Но я помню вот что: мать Антона сидит у нас дома, и отец Химиуса, и кто-то еще, и все разговаривают, запершись в столовой, а мне и Антону не велено присутствовать. Однако мы подслушиваем. Некоторые голоса слышны хорошо, особенно когда там говорят сердито. Я слышу, как мой отец громко и сердито говорит: «Послушайте, а вы обращались к врачу?» И голос матери Антона: «Зачем?» – «Может быть, ваш сын не совсем нормален психически». Мать Антона засмеялась: «Мой сын? Какой вздор! Мой сын совершенно, совершенно нормален!» Тут все заговорили гулом, а мать Антона продолжала смеяться.
Той зимой, когда на даче в Брускове разгоралась глебовская любовь, в его доме в Дерюгинском сгущалась комом безысходность, какая сопутствует всякой жизни на излете. Жизнь глебовской семьи была на излете: баба Нила едва ходила и по дому все делала через силу, отец после смерти матери постарел, согнулся, какая-то болезнь съедала его, да к тому же стал попивать.
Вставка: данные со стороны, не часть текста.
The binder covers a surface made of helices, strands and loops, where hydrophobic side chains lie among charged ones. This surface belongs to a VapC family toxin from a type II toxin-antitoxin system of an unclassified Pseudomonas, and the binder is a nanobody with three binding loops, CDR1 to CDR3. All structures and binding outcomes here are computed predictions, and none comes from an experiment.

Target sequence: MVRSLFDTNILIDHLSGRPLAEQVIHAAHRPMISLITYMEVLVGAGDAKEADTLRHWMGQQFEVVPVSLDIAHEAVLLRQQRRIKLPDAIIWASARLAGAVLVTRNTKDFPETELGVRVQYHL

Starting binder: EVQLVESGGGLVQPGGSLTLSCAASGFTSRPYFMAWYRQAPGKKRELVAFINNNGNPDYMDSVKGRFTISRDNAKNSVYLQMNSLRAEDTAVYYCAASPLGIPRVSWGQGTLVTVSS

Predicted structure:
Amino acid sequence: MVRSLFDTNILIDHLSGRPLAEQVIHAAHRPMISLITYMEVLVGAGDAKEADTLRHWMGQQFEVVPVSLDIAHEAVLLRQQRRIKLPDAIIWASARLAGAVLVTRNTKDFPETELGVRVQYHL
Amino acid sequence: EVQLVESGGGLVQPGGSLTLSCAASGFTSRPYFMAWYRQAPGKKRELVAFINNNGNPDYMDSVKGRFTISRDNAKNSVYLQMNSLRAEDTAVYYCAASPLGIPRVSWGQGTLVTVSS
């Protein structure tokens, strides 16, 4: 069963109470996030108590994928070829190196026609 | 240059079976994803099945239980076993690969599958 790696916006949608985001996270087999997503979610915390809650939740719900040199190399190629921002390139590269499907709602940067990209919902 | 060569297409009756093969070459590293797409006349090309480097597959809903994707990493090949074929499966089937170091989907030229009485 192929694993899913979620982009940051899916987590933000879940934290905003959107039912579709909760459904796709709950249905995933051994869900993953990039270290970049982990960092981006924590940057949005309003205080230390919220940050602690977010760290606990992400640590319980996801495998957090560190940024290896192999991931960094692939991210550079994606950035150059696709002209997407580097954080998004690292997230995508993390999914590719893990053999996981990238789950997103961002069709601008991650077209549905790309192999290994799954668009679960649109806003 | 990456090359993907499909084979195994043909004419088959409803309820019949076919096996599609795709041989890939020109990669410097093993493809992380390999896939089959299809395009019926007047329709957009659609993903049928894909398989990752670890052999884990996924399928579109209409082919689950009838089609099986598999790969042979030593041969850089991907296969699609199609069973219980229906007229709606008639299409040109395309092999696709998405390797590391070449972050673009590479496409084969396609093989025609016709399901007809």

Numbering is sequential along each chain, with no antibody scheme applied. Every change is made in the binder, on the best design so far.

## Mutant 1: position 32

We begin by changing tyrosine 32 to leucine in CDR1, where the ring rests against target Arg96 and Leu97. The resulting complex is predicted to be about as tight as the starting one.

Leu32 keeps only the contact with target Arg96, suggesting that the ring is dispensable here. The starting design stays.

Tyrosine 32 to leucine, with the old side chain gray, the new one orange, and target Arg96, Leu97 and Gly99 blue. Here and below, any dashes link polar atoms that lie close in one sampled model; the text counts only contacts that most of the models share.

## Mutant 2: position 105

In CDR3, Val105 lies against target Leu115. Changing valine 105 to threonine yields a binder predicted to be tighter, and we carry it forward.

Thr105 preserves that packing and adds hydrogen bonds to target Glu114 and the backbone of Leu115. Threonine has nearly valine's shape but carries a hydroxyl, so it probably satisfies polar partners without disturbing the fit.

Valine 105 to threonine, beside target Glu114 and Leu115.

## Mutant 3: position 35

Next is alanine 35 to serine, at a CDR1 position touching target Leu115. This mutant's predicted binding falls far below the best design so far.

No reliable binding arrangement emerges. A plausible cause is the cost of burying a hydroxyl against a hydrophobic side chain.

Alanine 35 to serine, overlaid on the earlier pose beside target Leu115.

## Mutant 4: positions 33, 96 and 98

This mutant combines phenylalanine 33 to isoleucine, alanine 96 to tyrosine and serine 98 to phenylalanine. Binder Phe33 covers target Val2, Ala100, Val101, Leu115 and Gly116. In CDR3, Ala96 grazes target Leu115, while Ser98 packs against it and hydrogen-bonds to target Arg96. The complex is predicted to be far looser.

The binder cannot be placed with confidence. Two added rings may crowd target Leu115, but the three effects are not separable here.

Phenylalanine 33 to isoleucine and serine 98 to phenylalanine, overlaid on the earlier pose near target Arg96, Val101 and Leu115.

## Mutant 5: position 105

Все шло к развалу, к концу. Глебов не любил бывать дома. Отец не вызывал его жалости, ибо этот бестолковый неряшливый старик не находил мужества принять конец достойно, еще надеялся на что-то, лукавил и хитрил с жизнью, мечтая выманить напоследок какие-нибудь подачки. Выманил тетю Полю: она после смерти сестры приходила чаще, навещала по-родственному, помогала бабе Ниле и как-то тихо, спроста заняла место на диване, где прежде спала мать. А куда ей было податься? Ведь дядя Володя после севера оставил ее, уехал в Ташкент с новой семьей. Глебов махнул на них рукой. Пускай как хотят! Грудь его теснило, кровь стучала в висках от предчувствия перемен в своей судьбе…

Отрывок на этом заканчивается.